Trump’s Budget Poised to Reignite Apprenticeship Funding Debate
The Trump administration must overcome a partisan divide to secure Fiscal 2021 funding for a new apprenticeship program that would train workers in emerging industries by transferring government oversight to companies, trade groups, and unions.
Photographer: Daniel Acker/Bloomberg
- Bid to fund new job-training model faces partisan hurdle
- Industry enthusiasm waning amid funding uncertainties
The White House’s upcoming budget proposal may again seek funding to launch President Donald Trump’s industry-led apprenticeship model, but a growing political divide over the initiative is threatening congressional efforts to bankroll it and dampening enthusiasm from the business community.
The Trump administration has requested $160 million and $200 million for the last two fiscal years, respectively, to support Industry-Recognized Apprenticeship Programs, a new design to train workers in emerging industries by transferring government oversight to companies, trade groups, and unions. The program would function separately from the Labor Department’s long-established registered apprenticeship system.
Congress has yet to authorize a single dollar for Trump’s alternative model amid mounting Democratic concerns over a million-dollar funding misstep. Some lawmakers say IRAPs are unproven and lack the wage and safety standards of the New-Deal-era registered apprenticeship programs.
But what distinguishes upcoming negotiations over Fiscal 2021 funding is that the budget proposal the White House is set to send to Capitol Hill on Feb. 10 coincides with the Labor Department’s forthcoming final rule to implement the IRAP model. The final rule will allow the program to go live, increasing the stakes during budget talks in a presidential election year for a program that was once the centerpiece of Trump’s workplace policy agenda.

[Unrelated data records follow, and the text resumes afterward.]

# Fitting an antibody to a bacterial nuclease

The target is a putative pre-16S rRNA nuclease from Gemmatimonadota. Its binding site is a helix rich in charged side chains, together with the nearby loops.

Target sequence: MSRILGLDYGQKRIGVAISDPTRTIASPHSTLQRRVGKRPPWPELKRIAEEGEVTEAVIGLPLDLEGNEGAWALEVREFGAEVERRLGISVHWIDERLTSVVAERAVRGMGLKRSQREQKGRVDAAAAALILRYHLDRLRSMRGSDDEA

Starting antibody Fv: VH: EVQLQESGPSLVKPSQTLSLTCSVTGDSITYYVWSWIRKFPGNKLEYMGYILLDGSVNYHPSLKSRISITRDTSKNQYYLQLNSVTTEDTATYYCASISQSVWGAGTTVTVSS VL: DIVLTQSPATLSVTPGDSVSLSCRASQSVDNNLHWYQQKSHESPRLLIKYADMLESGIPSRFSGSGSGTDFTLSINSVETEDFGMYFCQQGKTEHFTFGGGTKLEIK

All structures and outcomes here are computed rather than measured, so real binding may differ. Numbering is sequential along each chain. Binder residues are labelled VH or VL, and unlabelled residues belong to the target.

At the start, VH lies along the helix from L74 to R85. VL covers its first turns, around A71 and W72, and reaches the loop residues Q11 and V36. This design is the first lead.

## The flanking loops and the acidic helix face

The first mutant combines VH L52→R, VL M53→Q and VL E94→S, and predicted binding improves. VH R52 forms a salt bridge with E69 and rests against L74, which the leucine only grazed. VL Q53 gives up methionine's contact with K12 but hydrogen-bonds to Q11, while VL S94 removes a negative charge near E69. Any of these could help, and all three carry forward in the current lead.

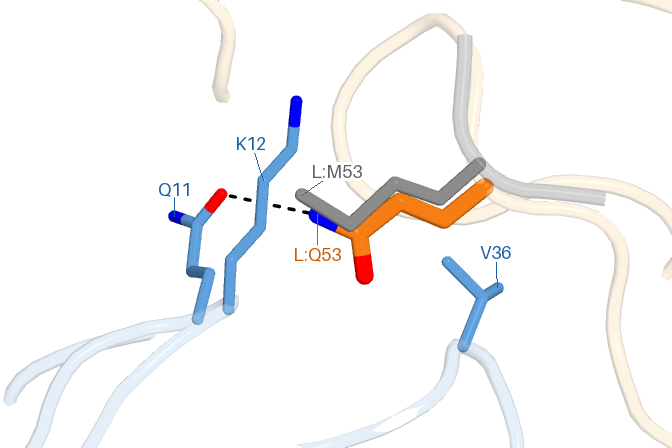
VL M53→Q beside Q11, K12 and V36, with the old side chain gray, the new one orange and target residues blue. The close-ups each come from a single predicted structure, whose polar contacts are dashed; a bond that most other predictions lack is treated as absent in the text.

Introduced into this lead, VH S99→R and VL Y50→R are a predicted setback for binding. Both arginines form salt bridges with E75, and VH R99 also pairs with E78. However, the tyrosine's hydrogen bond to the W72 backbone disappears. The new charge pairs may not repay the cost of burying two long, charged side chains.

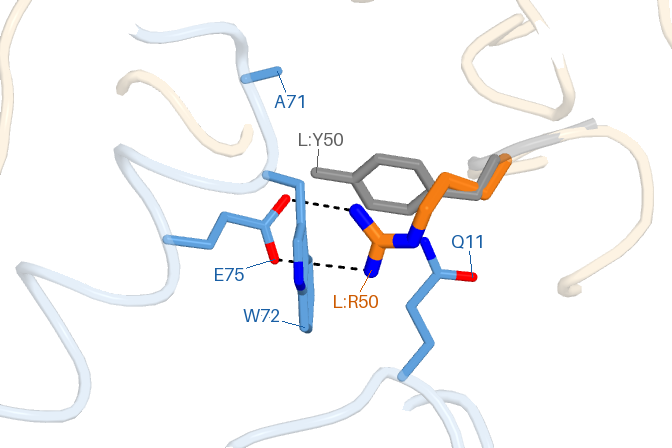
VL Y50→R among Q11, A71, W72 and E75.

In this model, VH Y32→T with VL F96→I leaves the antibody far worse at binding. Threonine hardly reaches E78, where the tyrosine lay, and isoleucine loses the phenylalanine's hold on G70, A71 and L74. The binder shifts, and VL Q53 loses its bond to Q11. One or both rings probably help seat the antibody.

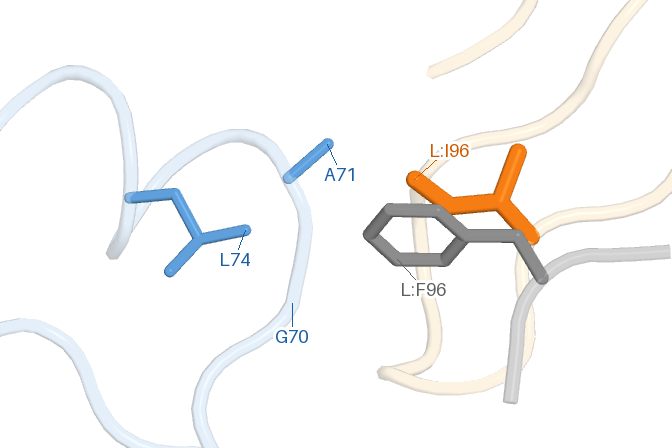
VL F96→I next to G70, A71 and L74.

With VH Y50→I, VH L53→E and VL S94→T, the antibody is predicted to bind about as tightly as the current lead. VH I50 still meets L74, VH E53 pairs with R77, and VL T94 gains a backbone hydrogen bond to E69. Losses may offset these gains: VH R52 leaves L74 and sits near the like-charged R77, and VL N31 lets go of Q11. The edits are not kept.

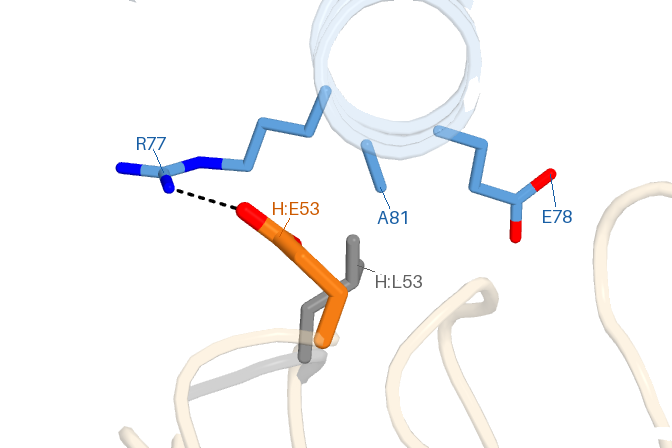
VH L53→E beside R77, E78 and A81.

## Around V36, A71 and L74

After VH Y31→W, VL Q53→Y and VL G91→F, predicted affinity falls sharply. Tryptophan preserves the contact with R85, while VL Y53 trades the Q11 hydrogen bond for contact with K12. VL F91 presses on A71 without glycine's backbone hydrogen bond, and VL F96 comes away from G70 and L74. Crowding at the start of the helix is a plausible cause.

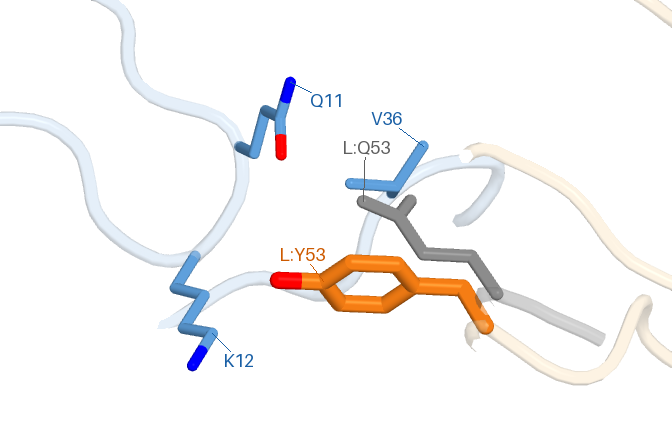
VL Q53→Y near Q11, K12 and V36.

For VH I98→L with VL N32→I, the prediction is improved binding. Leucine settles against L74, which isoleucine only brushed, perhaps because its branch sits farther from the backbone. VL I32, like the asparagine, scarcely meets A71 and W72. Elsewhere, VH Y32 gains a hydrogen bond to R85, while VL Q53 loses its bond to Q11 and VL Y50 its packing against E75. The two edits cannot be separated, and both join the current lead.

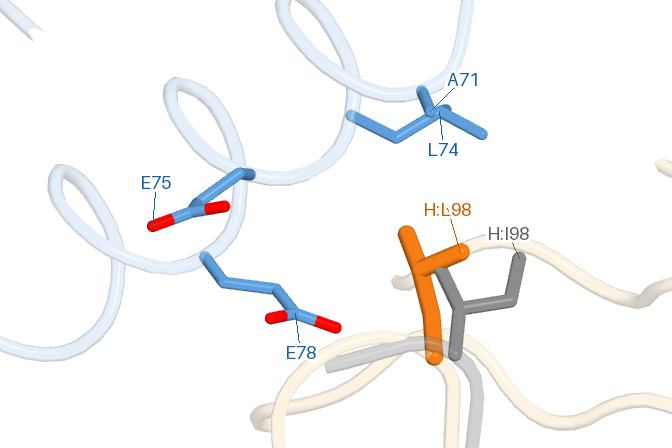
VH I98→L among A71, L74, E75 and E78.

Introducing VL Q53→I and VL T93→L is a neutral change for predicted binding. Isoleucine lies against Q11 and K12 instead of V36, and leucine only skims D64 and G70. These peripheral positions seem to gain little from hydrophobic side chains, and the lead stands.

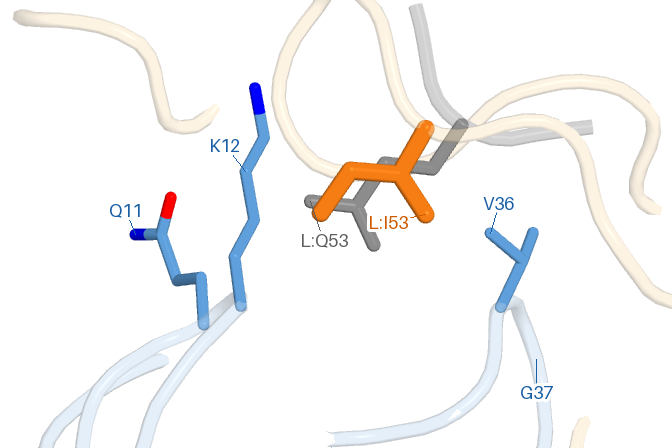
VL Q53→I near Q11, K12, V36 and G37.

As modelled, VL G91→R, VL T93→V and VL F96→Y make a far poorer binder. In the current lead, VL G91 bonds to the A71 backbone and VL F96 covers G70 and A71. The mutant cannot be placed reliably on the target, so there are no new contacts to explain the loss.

Rep. Tom Cole (R-Okla.), ranking member of the House Appropriations subcommittee for labor agencies, said he expects the White House to request funding for industry-run apprenticeships. Some Democrats say that’s a non-starter in any 2021 budget or spending talks, while others are looking to renegotiate the National Apprenticeship Act to block the IRAP initiative.
Presidential budget requests are traditionally heavy on policy messaging and often disregarded by Congress on many points. But increasing questions over whether lawmakers will agree to finance the new apprenticeship system are compounding the uncertainty surrounding IRAPs among industry and workforce development stakeholders.
“With respect to the IRAP regulations, I think we’re all kind of in wait-and-see mode,” said Kermit Kaleba, managing director of policy at the National Skills Coalition, an organization promoting workforce education that’s governed by representatives from business, labor, community colleges, and the public sector.